## INSTRUCTIONS TO FOLLOW
Your answer must contain each line of the data, copied exactly.

## PROVIDED INFORMATION
************
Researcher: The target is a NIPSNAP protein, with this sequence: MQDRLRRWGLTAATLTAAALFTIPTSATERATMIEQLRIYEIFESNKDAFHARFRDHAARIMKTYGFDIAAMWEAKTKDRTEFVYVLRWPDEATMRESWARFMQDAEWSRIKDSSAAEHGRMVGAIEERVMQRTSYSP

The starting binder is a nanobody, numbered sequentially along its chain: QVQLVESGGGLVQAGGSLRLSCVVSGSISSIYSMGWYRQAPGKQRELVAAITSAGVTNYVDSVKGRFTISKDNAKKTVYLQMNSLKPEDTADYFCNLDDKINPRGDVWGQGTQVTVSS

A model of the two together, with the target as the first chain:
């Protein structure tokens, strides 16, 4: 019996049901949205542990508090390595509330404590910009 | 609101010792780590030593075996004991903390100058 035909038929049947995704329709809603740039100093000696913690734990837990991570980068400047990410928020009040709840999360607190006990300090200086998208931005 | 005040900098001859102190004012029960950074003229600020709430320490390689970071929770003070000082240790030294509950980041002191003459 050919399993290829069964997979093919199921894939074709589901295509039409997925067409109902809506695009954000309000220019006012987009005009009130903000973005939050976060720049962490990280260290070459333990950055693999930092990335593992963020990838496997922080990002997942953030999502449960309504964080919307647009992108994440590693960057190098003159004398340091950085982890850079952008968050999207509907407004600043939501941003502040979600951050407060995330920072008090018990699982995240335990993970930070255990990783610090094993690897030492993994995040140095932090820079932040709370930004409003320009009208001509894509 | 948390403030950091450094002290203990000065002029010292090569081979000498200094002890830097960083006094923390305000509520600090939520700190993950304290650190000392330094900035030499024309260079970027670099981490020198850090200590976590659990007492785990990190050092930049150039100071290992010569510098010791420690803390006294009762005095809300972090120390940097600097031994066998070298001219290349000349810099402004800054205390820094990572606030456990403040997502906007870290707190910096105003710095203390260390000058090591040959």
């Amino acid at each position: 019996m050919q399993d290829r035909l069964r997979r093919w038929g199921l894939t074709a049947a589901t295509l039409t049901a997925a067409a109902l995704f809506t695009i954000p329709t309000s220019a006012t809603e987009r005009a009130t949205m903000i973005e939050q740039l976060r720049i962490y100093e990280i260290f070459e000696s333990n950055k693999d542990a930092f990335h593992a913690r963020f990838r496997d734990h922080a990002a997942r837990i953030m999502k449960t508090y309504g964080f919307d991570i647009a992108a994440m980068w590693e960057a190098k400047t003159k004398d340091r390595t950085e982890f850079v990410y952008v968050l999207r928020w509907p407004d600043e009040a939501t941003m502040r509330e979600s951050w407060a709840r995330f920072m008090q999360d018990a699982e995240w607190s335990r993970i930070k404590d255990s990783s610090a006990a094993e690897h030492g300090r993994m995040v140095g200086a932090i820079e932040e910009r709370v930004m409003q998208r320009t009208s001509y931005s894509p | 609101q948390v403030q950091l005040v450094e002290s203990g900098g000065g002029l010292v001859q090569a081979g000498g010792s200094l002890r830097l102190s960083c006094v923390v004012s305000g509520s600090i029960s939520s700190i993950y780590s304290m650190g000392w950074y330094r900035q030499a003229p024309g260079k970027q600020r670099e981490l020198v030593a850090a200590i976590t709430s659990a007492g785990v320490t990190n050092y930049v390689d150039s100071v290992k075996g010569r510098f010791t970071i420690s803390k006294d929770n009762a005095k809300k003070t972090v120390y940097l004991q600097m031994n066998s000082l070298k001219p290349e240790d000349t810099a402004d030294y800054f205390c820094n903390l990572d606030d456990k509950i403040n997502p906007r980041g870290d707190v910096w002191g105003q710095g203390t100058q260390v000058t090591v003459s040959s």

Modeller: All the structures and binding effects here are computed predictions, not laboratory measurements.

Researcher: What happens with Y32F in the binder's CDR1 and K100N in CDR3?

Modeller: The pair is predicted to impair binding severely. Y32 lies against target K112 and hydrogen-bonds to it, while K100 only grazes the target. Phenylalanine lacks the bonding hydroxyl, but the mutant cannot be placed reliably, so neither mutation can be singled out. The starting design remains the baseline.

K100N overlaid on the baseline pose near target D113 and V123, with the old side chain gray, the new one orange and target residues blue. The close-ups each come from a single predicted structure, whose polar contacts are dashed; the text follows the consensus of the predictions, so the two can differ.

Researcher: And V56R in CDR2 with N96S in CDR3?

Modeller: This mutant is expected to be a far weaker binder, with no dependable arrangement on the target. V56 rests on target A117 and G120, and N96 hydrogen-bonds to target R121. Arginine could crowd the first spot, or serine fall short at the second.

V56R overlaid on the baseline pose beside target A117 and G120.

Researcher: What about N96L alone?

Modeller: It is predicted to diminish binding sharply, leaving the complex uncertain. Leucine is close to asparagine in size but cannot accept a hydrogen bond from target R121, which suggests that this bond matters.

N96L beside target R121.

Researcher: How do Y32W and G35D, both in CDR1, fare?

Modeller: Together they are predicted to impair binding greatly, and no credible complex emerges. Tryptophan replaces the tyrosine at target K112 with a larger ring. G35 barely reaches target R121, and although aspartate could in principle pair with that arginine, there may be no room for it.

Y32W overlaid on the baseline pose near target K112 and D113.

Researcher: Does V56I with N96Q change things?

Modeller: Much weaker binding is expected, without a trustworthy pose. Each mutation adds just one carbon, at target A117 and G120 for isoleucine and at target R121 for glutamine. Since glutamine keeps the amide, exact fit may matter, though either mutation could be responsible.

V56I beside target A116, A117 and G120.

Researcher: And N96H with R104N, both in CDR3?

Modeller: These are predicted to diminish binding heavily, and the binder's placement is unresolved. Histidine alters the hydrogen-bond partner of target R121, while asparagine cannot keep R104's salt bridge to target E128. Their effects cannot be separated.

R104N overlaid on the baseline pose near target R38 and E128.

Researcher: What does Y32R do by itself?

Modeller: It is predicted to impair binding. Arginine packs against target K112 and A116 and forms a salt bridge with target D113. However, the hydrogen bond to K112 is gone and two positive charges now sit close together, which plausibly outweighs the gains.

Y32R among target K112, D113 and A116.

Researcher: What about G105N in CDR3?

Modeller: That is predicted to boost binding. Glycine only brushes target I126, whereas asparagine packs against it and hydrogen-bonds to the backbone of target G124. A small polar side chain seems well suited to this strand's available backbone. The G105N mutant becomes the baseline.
************
## RESULT FOR THIS EXERCISE
Researcher: The target is a NIPSNAP protein, with this sequence: MQDRLRRWGLTAATLTAAALFTIPTSATERATMIEQLRIYEIFESNKDAFHARFRDHAARIMKTYGFDIAAMWEAKTKDRTEFVYVLRWPDEATMRESWARFMQDAEWSRIKDSSAAEHGRMVGAIEERVMQRTSYSP

The starting binder is a nanobody, numbered sequentially along its chain: QVQLVESGGGLVQAGGSLRLSCVVSGSISSIYSMGWYRQAPGKQRELVAAITSAGVTNYVDSVKGRFTISKDNAKKTVYLQMNSLKPEDTADYFCNLDDKINPRGDVWGQGTQVTVSS

A model of the two together, with the target as the first chain:
């Protein structure tokens, strides 16, 4: 019996049901949205542990508090390595509330404590910009 | 609101010792780590030593075996004991903390100058 035909038929049947995704329709809603740039100093000696913690734990837990991570980068400047990410928020009040709840999360607190006990300090200086998208931005 | 005040900098001859102190004012029960950074003229600020709430320490390689970071929770003070000082240790030294509950980041002191003459 050919399993290829069964997979093919199921894939074709589901295509039409997925067409109902809506695009954000309000220019006012987009005009009130903000973005939050976060720049962490990280260290070459333990950055693999930092990335593992963020990838496997922080990002997942953030999502449960309504964080919307647009992108994440590693960057190098003159004398340091950085982890850079952008968050999207509907407004600043939501941003502040979600951050407060995330920072008090018990699982995240335990993970930070255990990783610090094993690897030492993994995040140095932090820079932040709370930004409003320009009208001509894509 | 948390403030950091450094002290203990000065002029010292090569081979000498200094002890830097960083006094923390305000509520600090939520700190993950304290650190000392330094900035030499024309260079970027670099981490020198850090200590976590659990007492785990990190050092930049150039100071290992010569510098010791420690803390006294009762005095809300972090120390940097600097031994066998070298001219290349000349810099402004800054205390820094990572606030456990403040997502906007870290707190910096105003710095203390260390000058090591040959």
């Amino acid at each position: 019996m050919q399993d290829r035909l069964r997979r093919w038929g199921l894939t074709a049947a589901t295509l039409t049901a997925a067409a109902l995704f809506t695009i954000p329709t309000s220019a006012t809603e987009r005009a009130t949205m903000i973005e939050q740039l976060r720049i962490y100093e990280i260290f070459e000696s333990n950055k693999d542990a930092f990335h593992a913690r963020f990838r496997d734990h922080a990002a997942r837990i953030m999502k449960t508090y309504g964080f919307d991570i647009a992108a994440m980068w590693e960057a190098k400047t003159k004398d340091r390595t950085e982890f850079v990410y952008v968050l999207r928020w509907p407004d600043e009040a939501t941003m502040r509330e979600s951050w407060a709840r995330f920072m008090q999360d018990a699982e995240w607190s335990r993970i930070k404590d255990s990783s610090a006990a094993e690897h030492g300090r993994m995040v140095g200086a932090i820079e932040e910009r709370v930004m409003q998208r320009t009208s001509y931005s894509p | 609101q948390v403030q950091l005040v450094e002290s203990g900098g000065g002029l010292v001859q090569a081979g000498g010792s200094l002890r830097l102190s960083c006094v923390v004012s305000g509520s600090i029960s939520s700190i993950y780590s304290m650190g000392w950074y330094r900035q030499a003229p024309g260079k970027q600020r670099e981490l020198v030593a850090a200590i976590t709430s659990a007492g785990v320490t990190n050092y930049v390689d150039s100071v290992k075996g010569r510098f010791t970071i420690s803390k006294d929770n009762a005095k809300k003070t972090v120390y940097l004991q600097m031994n066998s000082l070298k001219p290349e240790d000349t810099a402004d030294y800054f205390c820094n903390l990572d606030d456990k509950i403040n997502p906007r980041g870290d707190v910096w002191g105003q710095g203390t100058q260390v000058t090591v003459s040959s």

Modeller: All the structures and binding effects here are computed predictions, not laboratory measurements.

Researcher: What happens with Y32F in the binder's CDR1 and K100N in CDR3?

Modeller: The pair is predicted to impair binding severely. Y32 lies against target K112 and hydrogen-bonds to it, while K100 only grazes the target. Phenylalanine lacks the bonding hydroxyl, but the mutant cannot be placed reliably, so neither mutation can be singled out. The starting design remains the baseline.

K100N overlaid on the baseline pose near target D113 and V123, with the old side chain gray, the new one orange and target residues blue. The close-ups each come from a single predicted structure, whose polar contacts are dashed; the text follows the consensus of the predictions, so the two can differ.

Researcher: And V56R in CDR2 with N96S in CDR3?

Modeller: This mutant is expected to be a far weaker binder, with no dependable arrangement on the target. V56 rests on target A117 and G120, and N96 hydrogen-bonds to target R121. Arginine could crowd the first spot, or serine fall short at the second.

V56R overlaid on the baseline pose beside target A117 and G120.

Researcher: What about N96L alone?

Modeller: It is predicted to diminish binding sharply, leaving the complex uncertain. Leucine is close to asparagine in size but cannot accept a hydrogen bond from target R121, which suggests that this bond matters.

N96L beside target R121.

Researcher: How do Y32W and G35D, both in CDR1, fare?

Modeller: Together they are predicted to impair binding greatly, and no credible complex emerges. Tryptophan replaces the tyrosine at target K112 with a larger ring. G35 barely reaches target R121, and although aspartate could in principle pair with that arginine, there may be no room for it.

Y32W overlaid on the baseline pose near target K112 and D113.

Researcher: Does V56I with N96Q change things?

Modeller: Much weaker binding is expected, without a trustworthy pose. Each mutation adds just one carbon, at target A117 and G120 for isoleucine and at target R121 for glutamine. Since glutamine keeps the amide, exact fit may matter, though either mutation could be responsible.

V56I beside target A116, A117 and G120.

Researcher: And N96H with R104N, both in CDR3?

Modeller: These are predicted to diminish binding heavily, and the binder's placement is unresolved. Histidine alters the hydrogen-bond partner of target R121, while asparagine cannot keep R104's salt bridge to target E128. Their effects cannot be separated.

R104N overlaid on the baseline pose near target R38 and E128.

Researcher: What does Y32R do by itself?

Modeller: It is predicted to impair binding. Arginine packs against target K112 and A116 and forms a salt bridge with target D113. However, the hydrogen bond to K112 is gone and two positive charges now sit close together, which plausibly outweighs the gains.

Y32R among target K112, D113 and A116.

Researcher: What about G105N in CDR3?

Modeller: That is predicted to boost binding. Glycine only brushes target I126, whereas asparagine packs against it and hydrogen-bonds to the backbone of target G124. A small polar side chain seems well suited to this strand's available backbone. The G105N mutant becomes the baseline.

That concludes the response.